Open-source system sought for SMEs, ministries

Ika Krismantari, The Jakarta Post, Jakarta

To help protect intellectual property rights and reduce costs, the State Ministry for Research and Technology is urging state institutions, and small and medium enterprises to adopt open-source software for their computers.

"Not only could we restore our bad image arising from rampant piracy by using this open-source, legal software, the government could also save on its IT budget, and by itself develop software using local experts," Richard Mengko, a senior IT advisor to the ministry, said Monday.

Citing a thesis by a University of Indonesia student, he said that the government could save up to 60 percent of its IT budget if it were to use open-source software.

Open-source software allows the downloading and use of software for free.

He cited as an example how the Information and Communications Ministry had saved on its IT budget after deciding to migrate.

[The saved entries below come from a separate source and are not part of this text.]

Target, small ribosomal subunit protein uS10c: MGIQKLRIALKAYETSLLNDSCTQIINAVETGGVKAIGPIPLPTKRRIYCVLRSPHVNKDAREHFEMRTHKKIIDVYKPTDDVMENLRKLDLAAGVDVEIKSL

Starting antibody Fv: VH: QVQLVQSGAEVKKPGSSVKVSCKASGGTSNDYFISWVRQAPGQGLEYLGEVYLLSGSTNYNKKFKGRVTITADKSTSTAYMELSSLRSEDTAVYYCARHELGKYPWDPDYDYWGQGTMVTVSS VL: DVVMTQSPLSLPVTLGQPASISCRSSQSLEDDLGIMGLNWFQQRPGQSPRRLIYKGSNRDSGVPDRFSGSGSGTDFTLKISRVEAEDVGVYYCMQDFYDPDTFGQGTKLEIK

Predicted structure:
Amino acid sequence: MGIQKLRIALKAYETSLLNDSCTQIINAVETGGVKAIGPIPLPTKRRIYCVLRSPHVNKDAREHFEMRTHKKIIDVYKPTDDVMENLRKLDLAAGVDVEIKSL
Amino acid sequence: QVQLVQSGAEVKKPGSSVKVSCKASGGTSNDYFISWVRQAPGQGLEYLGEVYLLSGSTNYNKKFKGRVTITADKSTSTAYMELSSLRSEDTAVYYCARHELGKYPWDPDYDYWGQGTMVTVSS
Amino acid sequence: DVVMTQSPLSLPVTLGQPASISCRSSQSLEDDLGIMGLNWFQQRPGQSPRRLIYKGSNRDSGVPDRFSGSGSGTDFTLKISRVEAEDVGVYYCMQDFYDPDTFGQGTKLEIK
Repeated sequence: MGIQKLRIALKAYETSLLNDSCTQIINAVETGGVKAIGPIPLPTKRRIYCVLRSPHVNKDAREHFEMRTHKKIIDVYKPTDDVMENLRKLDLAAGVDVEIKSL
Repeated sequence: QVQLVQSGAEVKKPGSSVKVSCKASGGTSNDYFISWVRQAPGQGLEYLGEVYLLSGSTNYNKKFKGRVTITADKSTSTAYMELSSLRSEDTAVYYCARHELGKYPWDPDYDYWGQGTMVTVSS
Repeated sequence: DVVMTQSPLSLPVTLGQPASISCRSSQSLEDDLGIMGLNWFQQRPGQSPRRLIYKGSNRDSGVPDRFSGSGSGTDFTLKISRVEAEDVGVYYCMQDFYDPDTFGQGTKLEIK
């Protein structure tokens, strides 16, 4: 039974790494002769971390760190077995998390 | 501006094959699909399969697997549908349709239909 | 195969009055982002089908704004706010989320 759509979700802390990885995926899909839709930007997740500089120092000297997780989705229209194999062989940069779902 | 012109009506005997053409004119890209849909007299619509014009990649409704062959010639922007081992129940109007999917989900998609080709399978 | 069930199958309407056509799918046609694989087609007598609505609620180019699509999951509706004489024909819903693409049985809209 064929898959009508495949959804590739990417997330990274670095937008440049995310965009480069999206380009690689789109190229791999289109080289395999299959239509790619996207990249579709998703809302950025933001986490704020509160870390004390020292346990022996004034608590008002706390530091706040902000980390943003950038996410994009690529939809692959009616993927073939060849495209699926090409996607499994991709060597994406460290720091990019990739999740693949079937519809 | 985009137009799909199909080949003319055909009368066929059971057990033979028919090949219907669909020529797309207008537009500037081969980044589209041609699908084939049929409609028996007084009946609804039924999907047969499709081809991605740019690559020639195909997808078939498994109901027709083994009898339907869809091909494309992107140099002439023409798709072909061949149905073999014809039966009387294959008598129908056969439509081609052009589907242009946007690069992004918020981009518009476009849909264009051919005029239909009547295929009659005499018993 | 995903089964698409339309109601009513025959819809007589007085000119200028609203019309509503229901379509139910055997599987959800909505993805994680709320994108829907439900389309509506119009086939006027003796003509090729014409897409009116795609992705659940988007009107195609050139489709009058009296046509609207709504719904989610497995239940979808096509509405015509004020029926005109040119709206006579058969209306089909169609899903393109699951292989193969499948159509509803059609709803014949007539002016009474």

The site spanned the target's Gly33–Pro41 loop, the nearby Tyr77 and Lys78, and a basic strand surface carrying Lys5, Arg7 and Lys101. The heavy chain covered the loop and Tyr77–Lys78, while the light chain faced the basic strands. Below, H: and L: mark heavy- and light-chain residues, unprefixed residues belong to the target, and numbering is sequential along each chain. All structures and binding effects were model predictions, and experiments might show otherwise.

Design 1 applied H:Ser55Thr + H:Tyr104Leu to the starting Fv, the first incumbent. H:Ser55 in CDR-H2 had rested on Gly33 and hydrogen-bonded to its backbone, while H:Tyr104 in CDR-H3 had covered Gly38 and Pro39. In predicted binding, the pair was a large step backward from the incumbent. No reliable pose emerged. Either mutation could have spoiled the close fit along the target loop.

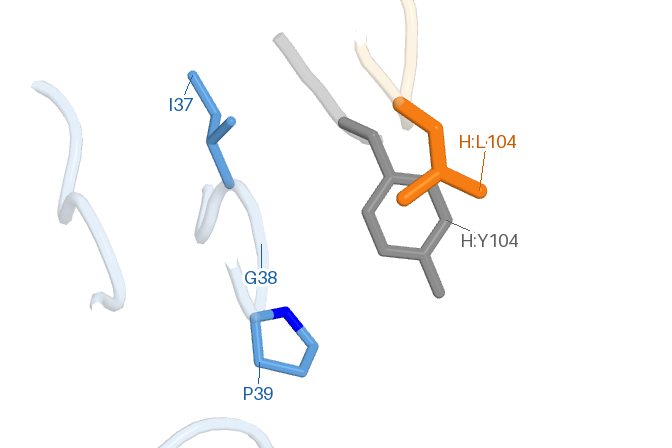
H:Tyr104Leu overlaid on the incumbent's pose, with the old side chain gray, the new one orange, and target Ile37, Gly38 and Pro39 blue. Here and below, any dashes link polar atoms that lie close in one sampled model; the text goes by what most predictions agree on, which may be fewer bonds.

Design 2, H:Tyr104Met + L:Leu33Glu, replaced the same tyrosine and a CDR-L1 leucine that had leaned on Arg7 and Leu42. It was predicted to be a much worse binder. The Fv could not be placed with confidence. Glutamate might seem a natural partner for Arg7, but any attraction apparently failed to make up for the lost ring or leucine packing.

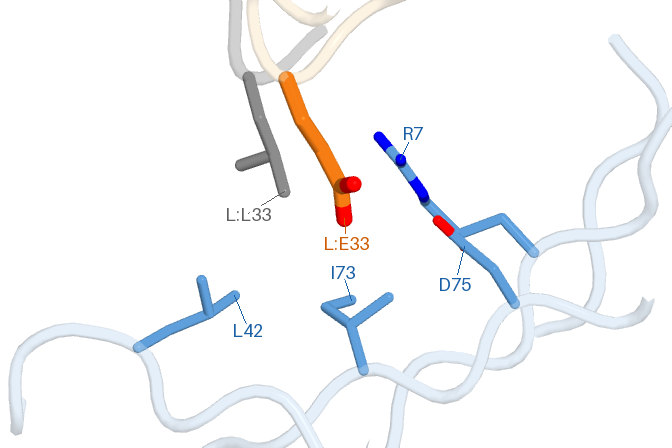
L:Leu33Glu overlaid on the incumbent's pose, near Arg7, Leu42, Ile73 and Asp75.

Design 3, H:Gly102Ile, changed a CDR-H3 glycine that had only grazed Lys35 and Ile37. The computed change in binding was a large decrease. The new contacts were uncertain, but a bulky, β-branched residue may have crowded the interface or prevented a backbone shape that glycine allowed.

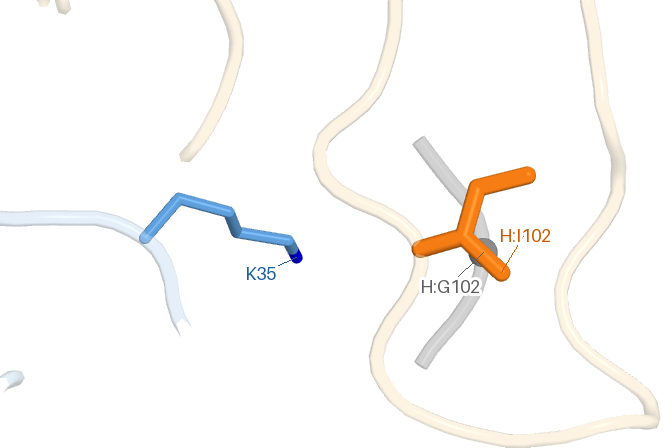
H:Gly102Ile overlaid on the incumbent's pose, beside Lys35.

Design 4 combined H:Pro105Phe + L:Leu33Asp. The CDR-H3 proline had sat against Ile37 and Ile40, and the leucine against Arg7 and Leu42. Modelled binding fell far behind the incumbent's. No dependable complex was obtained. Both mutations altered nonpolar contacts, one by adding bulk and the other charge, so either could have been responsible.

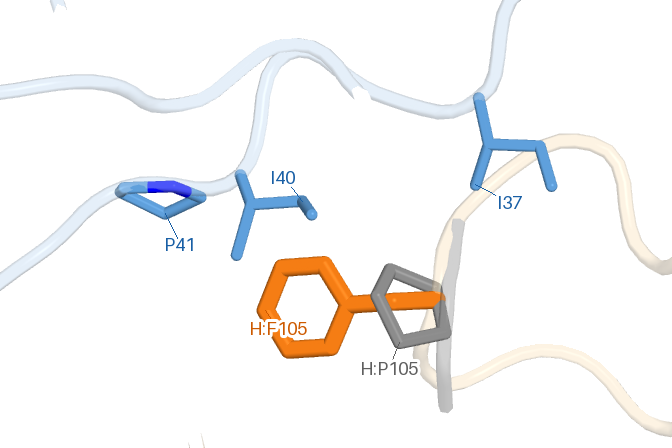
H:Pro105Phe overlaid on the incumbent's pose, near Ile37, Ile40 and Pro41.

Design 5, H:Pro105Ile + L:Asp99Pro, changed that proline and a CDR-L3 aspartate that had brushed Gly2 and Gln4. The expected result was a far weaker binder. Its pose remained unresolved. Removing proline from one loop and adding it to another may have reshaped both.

"We can save a lot of money using open-source software that is offered for free compared to if we choose proprietary software that costs about US$200 to $300 per program for the total of 100 computers that we have in our office," the director general for information and communications technology at the Information and Communications Ministry, Cahyana Ahmadjayadi, told The Jakarta Post.

Not only would open-source software save governmental institutions money. Budi Wahyu Jati, Intel Indonesia country manager, said that it could also benefit cash-strapped businesses, such as SMEs.

"The usage of open-source software by SMEs can provide a huge multiplier effect as the country's economy relies heavily on them," Budi said.

According to the latest figures from the International Data Corporation (IDC), an independent research institute, businesses account for 78 percent of software usage in Indonesia, with 60 percent of these businesses being SMEs. Figures from the Central Statistics Agency (BPS) show that the total number of SMEs in Indonesia stood at around 42.4 million in 2005, representing an increase of 28 percent from the previous year's 33 million.

To increase the availability of open-source programs, the State Ministry for Research and Technology launched the Indonesia Goes Open-Source (IGOS) Nusantara 2006 package Monday, which can be downloaded for free at www.igos-source.or.id.

IGOS Nusantara 2006 is a desktop software based on Linux Fedora Core 5, which has the capability to operate applications such as Open Office for text documents, Firefox for internet browsing, Thunderbird for e-mail and Gaim for chatting.

On the website, the ministry also lists a range of open-source software websites, both domestic and foreign, from which material can also be downloaded for free.

Open-source software enables users to develop and modify the system and create new kinds of software.

Also on Monday, the ministry announced the establishment of a laboratory to test the quality and reliability of new kinds of open-source software.